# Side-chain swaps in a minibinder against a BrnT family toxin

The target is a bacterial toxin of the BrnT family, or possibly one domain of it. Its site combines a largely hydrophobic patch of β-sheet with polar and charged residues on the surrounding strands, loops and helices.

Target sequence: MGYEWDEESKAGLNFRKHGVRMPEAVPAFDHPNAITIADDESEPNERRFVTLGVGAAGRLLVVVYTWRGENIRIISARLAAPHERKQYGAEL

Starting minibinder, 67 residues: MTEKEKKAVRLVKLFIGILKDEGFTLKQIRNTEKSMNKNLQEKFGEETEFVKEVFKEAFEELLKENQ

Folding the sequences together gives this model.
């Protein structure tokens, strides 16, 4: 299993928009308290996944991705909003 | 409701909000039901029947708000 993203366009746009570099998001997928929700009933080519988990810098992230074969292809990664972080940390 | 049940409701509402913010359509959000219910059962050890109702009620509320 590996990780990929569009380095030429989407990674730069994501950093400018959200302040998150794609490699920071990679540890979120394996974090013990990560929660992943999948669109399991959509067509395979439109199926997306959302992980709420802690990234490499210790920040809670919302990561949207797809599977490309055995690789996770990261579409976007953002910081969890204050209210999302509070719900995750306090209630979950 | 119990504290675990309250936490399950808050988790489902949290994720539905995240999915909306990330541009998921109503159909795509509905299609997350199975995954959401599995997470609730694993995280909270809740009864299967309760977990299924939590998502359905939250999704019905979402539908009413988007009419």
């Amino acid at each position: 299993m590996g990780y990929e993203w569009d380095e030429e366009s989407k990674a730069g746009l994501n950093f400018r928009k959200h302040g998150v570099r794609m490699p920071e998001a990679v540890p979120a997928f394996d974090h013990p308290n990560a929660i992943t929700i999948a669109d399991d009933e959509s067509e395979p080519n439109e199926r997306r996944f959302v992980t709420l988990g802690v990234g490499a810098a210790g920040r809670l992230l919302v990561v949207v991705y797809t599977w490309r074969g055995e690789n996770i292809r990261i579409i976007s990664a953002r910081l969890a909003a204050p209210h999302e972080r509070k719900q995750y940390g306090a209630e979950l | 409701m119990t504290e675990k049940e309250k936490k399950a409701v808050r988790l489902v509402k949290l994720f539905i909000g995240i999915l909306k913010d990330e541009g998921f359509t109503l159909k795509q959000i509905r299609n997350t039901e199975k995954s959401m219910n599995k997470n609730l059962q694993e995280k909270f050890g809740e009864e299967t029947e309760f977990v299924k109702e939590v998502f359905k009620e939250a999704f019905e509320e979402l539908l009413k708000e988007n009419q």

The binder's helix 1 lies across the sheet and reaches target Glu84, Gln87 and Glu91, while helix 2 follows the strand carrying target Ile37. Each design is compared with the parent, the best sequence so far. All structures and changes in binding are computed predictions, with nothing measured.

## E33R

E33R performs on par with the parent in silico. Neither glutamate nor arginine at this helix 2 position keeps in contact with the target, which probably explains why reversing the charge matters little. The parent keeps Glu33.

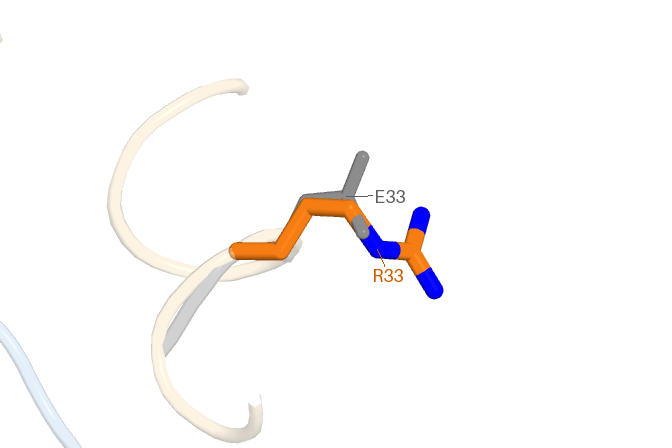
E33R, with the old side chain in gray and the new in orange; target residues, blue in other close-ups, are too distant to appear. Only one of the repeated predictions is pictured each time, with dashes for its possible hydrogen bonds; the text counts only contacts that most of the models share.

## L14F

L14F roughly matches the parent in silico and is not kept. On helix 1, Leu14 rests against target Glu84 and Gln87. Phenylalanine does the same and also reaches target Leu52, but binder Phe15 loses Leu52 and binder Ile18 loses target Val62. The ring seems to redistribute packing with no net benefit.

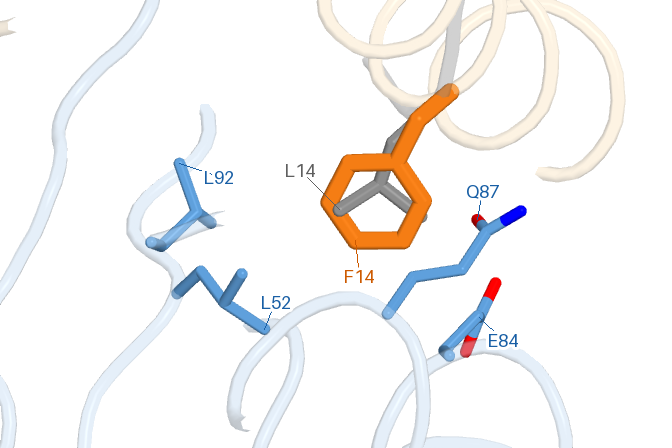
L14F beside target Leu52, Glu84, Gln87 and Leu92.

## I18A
———
#### WORK TO BE COMPLETED
Report every line in the data above in which the word "toxin" appears.

#### RESULT BELOW
# Side-chain swaps in a minibinder against a BrnT family toxin
The target is a bacterial toxin of the BrnT family, or possibly one domain of it. Its site combines a largely hydrophobic patch of β-sheet with polar and charged residues on the surrounding strands, loops and helices.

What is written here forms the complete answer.